[Excerpts from a dataset]
# # # # # # #
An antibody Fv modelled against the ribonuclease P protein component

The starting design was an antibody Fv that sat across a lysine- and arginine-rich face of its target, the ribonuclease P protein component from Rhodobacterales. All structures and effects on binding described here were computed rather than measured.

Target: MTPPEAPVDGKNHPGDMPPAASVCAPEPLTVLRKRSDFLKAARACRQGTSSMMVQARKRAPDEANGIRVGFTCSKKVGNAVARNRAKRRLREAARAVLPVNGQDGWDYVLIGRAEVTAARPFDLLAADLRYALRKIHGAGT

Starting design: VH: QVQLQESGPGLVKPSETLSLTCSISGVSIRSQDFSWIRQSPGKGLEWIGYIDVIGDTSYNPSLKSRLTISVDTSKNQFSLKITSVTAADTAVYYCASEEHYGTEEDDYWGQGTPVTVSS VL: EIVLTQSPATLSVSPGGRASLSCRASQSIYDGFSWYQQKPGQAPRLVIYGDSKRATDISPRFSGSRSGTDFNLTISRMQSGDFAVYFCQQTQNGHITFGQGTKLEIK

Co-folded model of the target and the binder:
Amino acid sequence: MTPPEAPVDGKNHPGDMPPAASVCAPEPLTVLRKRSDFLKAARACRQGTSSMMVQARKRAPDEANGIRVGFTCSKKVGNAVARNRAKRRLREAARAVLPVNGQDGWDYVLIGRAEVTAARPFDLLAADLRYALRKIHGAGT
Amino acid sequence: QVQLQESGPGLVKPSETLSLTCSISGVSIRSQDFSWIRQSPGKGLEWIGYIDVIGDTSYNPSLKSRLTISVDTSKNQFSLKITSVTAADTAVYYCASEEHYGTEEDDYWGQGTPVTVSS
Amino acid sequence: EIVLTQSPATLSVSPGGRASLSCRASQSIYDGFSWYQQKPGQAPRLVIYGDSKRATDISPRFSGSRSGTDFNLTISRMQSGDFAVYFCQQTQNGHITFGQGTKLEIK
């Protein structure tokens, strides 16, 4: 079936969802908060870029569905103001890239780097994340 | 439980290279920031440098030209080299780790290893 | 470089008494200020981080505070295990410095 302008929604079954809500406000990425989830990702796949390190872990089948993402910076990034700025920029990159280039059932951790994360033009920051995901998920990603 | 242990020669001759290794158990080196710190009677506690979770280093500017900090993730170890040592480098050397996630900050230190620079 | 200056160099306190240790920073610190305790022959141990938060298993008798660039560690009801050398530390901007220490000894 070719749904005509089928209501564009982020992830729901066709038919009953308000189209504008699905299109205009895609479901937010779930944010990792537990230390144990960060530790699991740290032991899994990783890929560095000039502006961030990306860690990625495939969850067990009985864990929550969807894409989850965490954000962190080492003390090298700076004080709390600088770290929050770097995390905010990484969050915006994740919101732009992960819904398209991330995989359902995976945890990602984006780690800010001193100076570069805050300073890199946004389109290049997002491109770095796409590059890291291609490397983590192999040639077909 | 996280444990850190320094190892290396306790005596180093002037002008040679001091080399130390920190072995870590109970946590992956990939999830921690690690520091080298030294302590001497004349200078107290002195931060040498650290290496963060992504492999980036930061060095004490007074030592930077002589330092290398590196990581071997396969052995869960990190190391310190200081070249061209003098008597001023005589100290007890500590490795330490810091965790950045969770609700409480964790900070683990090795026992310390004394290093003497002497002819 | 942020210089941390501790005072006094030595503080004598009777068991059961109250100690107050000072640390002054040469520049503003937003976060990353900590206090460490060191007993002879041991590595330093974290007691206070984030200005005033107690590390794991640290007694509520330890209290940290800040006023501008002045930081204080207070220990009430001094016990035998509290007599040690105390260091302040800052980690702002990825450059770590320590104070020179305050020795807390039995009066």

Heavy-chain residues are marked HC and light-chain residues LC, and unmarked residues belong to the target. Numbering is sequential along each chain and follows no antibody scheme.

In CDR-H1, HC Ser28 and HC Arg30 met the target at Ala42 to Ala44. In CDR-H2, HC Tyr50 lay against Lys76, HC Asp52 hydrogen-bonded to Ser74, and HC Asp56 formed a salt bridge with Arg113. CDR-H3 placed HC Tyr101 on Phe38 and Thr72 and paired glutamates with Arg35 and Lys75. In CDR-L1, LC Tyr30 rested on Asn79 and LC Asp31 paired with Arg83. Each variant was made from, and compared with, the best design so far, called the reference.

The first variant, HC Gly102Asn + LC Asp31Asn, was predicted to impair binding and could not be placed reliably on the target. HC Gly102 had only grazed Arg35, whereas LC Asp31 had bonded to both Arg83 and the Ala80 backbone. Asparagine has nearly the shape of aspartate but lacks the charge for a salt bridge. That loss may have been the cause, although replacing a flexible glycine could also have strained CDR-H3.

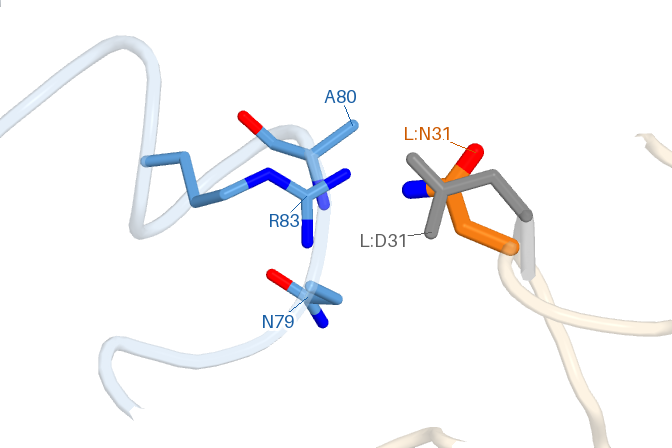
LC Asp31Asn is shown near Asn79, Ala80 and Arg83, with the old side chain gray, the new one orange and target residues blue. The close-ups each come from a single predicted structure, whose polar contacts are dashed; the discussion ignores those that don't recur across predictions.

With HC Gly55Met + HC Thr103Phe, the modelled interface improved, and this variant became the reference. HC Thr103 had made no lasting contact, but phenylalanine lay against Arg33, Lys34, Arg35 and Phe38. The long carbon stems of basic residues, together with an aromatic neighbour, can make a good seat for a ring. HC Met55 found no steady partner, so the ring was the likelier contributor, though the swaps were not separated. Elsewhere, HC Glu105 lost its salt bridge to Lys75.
# # # # # # #
The problem:
Extract the part of the records that opens with the line containing "Heavy-chain residues are" and closes with the line containing "LC Asp31Asn is". Take only those lines, exactly, and no pictures.

Result of this exercise:
Heavy-chain residues are marked HC and light-chain residues LC, and unmarked residues belong to the target. Numbering is sequential along each chain and follows no antibody scheme.

In CDR-H1, HC Ser28 and HC Arg30 met the target at Ala42 to Ala44. In CDR-H2, HC Tyr50 lay against Lys76, HC Asp52 hydrogen-bonded to Ser74, and HC Asp56 formed a salt bridge with Arg113. CDR-H3 placed HC Tyr101 on Phe38 and Thr72 and paired glutamates with Arg35 and Lys75. In CDR-L1, LC Tyr30 rested on Asn79 and LC Asp31 paired with Arg83. Each variant was made from, and compared with, the best design so far, called the reference.

The first variant, HC Gly102Asn + LC Asp31Asn, was predicted to impair binding and could not be placed reliably on the target. HC Gly102 had only grazed Arg35, whereas LC Asp31 had bonded to both Arg83 and the Ala80 backbone. Asparagine has nearly the shape of aspartate but lacks the charge for a salt bridge. That loss may have been the cause, although replacing a flexible glycine could also have strained CDR-H3.

LC Asp31Asn is shown near Asn79, Ala80 and Arg83, with the old side chain gray, the new one orange and target residues blue. The close-ups each come from a single predicted structure, whose polar contacts are dashed; the discussion ignores those that don't recur across predictions.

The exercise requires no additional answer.